Segment Start: Records shown

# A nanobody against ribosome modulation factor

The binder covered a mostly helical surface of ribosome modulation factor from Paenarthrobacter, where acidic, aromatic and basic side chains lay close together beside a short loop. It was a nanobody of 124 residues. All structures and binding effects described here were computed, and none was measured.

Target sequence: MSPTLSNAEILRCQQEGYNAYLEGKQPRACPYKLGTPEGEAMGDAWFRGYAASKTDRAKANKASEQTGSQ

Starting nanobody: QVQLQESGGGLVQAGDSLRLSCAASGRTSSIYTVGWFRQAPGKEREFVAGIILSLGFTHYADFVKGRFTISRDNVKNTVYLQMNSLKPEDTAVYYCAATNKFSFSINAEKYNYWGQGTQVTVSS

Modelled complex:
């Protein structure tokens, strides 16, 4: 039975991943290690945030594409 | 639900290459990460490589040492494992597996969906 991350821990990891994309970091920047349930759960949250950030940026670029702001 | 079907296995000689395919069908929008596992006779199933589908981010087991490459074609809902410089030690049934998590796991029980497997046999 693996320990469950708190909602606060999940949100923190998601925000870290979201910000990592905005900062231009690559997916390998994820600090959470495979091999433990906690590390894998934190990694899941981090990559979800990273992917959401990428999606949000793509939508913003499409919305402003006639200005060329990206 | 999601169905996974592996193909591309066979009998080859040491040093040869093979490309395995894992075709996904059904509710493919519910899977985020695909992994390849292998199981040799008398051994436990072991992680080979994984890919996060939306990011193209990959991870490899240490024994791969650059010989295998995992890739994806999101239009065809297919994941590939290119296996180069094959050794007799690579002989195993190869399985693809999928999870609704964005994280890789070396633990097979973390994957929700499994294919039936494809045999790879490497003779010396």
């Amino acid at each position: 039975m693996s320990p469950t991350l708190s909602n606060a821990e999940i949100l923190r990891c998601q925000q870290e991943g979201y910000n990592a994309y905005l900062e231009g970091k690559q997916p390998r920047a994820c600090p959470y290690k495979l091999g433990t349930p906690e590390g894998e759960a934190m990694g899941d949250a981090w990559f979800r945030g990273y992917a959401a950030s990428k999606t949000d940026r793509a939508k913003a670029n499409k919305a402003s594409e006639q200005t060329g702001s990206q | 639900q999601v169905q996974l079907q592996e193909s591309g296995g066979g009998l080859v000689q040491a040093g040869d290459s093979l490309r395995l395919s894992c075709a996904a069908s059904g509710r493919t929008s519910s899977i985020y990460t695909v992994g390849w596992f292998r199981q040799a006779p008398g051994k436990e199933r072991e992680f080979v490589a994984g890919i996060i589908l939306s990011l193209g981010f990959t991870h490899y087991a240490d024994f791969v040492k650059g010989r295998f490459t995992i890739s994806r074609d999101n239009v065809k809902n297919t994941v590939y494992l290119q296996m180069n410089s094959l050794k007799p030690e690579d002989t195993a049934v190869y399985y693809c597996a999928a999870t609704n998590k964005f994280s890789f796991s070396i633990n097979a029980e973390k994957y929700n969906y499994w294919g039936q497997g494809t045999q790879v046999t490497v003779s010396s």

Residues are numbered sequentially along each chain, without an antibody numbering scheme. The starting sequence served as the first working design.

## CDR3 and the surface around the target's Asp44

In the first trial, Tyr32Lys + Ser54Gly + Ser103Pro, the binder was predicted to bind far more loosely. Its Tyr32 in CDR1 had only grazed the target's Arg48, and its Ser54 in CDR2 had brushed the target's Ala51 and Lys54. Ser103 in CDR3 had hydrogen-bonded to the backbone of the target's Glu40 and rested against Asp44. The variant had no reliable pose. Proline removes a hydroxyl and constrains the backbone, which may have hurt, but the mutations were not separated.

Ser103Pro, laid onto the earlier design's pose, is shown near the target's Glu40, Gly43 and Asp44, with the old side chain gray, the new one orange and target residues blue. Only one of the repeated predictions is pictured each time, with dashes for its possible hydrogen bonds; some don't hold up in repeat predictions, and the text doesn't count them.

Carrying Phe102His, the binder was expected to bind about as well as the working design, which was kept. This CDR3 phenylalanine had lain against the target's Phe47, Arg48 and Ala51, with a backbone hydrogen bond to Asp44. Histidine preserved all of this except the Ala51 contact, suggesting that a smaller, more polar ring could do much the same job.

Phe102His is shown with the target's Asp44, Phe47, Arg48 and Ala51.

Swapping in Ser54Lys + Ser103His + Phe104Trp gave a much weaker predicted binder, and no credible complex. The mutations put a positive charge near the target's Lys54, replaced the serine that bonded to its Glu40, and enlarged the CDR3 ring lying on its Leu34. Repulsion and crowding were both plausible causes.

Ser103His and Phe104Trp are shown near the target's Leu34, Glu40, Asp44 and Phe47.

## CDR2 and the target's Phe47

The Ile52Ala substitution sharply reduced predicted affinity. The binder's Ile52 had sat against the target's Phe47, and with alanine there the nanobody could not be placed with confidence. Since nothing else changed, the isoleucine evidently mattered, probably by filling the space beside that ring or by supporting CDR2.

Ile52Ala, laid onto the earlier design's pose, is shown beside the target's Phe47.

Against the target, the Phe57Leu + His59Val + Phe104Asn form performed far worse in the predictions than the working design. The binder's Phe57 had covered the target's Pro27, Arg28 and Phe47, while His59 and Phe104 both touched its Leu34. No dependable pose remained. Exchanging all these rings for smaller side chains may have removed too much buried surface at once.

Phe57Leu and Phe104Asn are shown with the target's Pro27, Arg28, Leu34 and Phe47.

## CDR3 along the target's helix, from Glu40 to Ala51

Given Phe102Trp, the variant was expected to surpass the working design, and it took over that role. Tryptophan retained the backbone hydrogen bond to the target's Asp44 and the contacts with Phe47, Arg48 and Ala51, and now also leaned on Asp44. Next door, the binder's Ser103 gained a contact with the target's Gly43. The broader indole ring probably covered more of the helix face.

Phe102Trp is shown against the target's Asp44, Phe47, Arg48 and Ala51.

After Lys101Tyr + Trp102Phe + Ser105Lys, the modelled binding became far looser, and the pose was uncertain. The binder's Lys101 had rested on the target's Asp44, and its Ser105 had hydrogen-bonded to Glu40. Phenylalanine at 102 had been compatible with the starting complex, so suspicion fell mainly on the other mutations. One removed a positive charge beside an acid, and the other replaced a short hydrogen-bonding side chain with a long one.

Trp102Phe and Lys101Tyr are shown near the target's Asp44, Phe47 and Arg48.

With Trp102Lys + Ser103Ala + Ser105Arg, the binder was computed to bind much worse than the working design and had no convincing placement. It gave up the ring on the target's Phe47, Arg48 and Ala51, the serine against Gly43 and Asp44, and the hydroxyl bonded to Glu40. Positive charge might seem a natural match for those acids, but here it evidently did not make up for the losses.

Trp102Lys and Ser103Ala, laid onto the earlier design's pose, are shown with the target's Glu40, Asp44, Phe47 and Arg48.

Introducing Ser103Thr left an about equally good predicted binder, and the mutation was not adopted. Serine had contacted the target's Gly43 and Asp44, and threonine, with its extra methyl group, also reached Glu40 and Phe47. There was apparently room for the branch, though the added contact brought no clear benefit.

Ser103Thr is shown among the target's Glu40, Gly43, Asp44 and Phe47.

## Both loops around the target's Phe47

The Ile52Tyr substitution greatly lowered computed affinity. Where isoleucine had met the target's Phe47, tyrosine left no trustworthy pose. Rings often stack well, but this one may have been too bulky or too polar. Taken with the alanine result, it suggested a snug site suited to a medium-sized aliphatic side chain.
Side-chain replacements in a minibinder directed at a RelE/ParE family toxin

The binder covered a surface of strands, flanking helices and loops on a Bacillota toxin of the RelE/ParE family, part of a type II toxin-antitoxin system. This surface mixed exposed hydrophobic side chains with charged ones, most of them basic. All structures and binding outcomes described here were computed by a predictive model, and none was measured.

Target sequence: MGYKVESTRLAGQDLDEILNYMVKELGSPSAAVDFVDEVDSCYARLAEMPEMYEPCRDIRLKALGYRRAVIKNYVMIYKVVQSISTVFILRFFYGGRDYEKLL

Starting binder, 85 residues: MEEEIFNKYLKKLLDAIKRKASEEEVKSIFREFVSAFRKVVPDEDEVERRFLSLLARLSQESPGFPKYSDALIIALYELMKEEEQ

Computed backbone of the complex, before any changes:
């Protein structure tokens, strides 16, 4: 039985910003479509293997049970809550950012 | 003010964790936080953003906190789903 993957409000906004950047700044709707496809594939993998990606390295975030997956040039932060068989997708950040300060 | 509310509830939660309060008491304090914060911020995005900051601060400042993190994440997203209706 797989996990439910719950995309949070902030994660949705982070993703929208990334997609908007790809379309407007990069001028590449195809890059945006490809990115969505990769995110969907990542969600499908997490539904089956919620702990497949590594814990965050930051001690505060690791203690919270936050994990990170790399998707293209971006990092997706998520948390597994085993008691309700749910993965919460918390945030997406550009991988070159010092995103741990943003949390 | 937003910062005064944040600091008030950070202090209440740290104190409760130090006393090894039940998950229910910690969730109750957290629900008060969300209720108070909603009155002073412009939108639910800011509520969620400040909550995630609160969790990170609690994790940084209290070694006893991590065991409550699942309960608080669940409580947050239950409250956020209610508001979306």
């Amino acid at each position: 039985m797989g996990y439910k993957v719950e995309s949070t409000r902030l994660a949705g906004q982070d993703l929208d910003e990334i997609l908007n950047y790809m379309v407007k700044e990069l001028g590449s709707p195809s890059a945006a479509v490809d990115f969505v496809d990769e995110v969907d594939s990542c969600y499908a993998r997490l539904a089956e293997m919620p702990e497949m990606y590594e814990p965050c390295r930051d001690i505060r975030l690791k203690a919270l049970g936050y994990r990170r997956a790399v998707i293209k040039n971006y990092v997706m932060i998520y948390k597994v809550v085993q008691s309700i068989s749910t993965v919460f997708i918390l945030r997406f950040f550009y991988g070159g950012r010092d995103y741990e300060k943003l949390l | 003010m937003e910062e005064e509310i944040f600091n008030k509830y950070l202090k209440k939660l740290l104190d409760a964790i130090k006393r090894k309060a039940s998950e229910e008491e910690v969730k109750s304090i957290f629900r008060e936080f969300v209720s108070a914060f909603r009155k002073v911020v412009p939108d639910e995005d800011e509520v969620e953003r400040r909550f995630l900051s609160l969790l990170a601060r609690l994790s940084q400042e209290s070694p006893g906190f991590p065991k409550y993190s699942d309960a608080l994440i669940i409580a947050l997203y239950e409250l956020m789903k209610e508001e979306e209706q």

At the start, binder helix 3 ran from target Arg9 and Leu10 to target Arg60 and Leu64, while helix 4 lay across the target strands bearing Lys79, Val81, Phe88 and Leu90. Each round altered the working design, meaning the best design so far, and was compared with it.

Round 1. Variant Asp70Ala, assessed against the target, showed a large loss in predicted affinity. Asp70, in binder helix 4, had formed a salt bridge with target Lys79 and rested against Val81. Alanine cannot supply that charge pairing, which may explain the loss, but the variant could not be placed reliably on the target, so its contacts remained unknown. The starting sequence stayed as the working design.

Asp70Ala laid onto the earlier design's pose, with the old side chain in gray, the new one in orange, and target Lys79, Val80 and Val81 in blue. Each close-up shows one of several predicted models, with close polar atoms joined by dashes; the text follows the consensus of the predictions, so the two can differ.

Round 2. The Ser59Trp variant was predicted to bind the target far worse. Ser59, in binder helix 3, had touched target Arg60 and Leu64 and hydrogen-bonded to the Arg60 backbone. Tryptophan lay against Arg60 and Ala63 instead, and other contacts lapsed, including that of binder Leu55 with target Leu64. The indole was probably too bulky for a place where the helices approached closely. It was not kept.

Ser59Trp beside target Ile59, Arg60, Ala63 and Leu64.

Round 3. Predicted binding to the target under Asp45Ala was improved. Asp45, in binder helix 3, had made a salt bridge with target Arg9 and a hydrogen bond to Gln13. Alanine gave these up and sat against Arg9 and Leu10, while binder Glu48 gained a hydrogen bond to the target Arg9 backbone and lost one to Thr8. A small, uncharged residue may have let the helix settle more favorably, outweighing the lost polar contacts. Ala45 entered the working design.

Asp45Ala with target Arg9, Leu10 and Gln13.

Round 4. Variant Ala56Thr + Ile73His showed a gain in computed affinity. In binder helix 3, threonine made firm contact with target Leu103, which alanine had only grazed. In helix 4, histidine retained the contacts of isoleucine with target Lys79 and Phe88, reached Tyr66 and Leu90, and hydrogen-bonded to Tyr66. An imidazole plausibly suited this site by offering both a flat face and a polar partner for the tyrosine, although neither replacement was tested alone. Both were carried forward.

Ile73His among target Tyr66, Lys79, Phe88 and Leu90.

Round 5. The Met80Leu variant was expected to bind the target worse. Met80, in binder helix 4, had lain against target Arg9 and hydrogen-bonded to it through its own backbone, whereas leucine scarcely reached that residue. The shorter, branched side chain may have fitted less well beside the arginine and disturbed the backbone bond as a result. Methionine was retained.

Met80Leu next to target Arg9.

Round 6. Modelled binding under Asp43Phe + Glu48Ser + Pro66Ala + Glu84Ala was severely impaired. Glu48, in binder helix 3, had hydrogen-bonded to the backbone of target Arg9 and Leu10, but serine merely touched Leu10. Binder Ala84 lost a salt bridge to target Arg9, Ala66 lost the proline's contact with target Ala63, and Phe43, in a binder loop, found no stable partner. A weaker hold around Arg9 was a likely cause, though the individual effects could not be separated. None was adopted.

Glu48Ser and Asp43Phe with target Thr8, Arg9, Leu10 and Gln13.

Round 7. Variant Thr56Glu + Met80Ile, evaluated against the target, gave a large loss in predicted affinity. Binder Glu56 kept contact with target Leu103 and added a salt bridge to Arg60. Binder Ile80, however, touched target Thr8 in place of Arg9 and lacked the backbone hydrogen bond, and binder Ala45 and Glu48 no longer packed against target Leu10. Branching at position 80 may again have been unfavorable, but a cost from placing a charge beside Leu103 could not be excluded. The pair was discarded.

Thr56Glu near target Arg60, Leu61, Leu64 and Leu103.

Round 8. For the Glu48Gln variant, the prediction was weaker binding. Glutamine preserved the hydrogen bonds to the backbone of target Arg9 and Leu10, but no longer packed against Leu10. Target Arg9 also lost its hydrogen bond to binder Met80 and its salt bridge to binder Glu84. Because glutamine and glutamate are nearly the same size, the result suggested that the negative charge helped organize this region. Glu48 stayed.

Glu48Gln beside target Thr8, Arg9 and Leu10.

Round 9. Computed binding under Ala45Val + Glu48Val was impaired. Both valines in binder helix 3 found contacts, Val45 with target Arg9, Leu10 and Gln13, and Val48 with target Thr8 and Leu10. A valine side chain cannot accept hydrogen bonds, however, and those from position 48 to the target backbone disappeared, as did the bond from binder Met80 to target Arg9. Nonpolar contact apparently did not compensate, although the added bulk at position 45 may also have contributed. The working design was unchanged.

Segment End: Records shown

* [Your assignment]
Using the entries above, give again exactly the lines from the line holding "Trp102Lys and Ser103Ala, laid" through the line holding "Ser103Thr is shown". Include both end lines and nothing else.

* [Exercise output]
Trp102Lys and Ser103Ala, laid onto the earlier design's pose, are shown with the target's Glu40, Asp44, Phe47 and Arg48.

Introducing Ser103Thr left an about equally good predicted binder, and the mutation was not adopted. Serine had contacted the target's Gly43 and Asp44, and threonine, with its extra methyl group, also reached Glu40 and Phe47. There was apparently room for the branch, though the added contact brought no clear benefit.

Ser103Thr is shown among the target's Glu40, Gly43, Asp44 and Phe47.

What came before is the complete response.